TASK TO COMPLETE: Could you return, exactly as written, every line from the one containing "Designer: Every structure" through the last line of the entries below, leaving out the pictures?

DATA EXCERPTS:
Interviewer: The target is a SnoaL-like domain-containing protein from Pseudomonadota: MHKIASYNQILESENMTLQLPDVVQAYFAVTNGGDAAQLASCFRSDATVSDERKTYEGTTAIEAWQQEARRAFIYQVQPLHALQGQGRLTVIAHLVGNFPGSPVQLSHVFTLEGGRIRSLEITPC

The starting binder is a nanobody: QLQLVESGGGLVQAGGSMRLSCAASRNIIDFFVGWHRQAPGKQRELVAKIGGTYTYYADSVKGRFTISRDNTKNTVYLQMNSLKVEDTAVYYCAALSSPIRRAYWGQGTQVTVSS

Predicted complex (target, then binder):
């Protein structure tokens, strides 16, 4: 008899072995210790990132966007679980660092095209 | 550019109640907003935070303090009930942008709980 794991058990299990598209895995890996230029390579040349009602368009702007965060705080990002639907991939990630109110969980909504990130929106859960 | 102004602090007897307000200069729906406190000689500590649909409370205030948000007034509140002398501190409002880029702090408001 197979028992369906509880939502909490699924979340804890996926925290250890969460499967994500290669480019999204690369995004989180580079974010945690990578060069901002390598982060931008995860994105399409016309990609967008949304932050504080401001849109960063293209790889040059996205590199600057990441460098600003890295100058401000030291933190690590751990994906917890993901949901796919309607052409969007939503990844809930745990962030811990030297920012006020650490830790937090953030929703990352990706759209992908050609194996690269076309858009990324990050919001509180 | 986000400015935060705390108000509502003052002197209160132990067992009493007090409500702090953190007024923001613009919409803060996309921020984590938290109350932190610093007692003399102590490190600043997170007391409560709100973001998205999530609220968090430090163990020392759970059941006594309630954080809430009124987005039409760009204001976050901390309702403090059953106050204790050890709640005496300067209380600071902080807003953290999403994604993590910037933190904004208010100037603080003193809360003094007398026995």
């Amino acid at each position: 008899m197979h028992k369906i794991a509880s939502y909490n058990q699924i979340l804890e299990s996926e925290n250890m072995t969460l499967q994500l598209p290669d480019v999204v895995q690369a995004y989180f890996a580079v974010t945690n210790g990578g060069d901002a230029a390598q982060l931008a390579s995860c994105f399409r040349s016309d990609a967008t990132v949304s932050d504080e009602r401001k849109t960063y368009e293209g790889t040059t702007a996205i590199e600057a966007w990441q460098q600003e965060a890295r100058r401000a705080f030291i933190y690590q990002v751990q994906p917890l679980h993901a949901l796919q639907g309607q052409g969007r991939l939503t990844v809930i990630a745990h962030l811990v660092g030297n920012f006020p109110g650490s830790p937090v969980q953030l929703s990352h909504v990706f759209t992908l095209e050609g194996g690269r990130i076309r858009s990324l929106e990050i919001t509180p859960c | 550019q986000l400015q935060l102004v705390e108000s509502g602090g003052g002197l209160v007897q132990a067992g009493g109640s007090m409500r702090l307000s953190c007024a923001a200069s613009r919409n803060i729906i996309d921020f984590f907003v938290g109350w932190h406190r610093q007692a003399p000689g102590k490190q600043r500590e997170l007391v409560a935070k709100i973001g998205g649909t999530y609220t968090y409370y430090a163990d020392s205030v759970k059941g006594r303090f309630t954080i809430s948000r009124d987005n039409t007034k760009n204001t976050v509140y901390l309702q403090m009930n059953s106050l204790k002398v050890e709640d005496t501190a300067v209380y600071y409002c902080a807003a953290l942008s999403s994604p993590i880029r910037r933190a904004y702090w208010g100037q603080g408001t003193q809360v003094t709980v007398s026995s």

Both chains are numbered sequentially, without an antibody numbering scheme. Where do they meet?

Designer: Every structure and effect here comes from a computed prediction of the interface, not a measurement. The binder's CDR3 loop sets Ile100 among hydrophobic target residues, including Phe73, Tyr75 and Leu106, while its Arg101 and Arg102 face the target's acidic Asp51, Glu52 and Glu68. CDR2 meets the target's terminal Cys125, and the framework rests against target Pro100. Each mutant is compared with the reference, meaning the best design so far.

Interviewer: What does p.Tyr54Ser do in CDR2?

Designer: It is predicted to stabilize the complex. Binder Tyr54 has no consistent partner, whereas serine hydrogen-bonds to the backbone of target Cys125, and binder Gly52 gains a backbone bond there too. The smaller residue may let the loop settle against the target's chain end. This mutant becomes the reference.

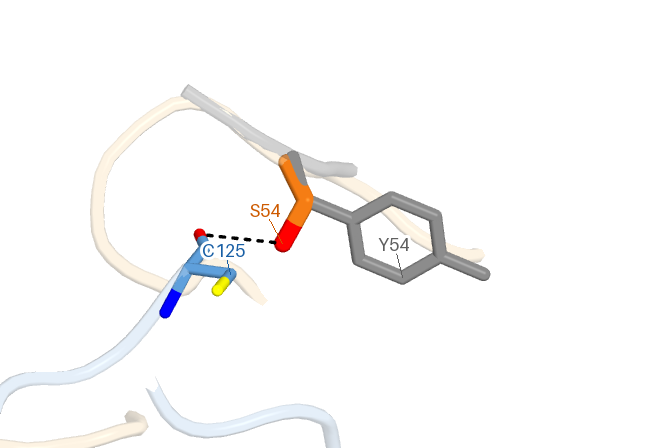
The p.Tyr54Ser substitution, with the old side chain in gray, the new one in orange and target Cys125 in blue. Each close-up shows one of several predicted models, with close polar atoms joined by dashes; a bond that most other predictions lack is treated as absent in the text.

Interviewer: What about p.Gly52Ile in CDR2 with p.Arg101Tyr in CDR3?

COMPLETED EXERCISE:
Designer: Every structure and effect here comes from a computed prediction of the interface, not a measurement. The binder's CDR3 loop sets Ile100 among hydrophobic target residues, including Phe73, Tyr75 and Leu106, while its Arg101 and Arg102 face the target's acidic Asp51, Glu52 and Glu68. CDR2 meets the target's terminal Cys125, and the framework rests against target Pro100. Each mutant is compared with the reference, meaning the best design so far.

Interviewer: What does p.Tyr54Ser do in CDR2?

Designer: It is predicted to stabilize the complex. Binder Tyr54 has no consistent partner, whereas serine hydrogen-bonds to the backbone of target Cys125, and binder Gly52 gains a backbone bond there too. The smaller residue may let the loop settle against the target's chain end. This mutant becomes the reference.

The p.Tyr54Ser substitution, with the old side chain in gray, the new one in orange and target Cys125 in blue. Each close-up shows one of several predicted models, with close polar atoms joined by dashes; a bond that most other predictions lack is treated as absent in the text.

Interviewer: What about p.Gly52Ile in CDR2 with p.Arg101Tyr in CDR3?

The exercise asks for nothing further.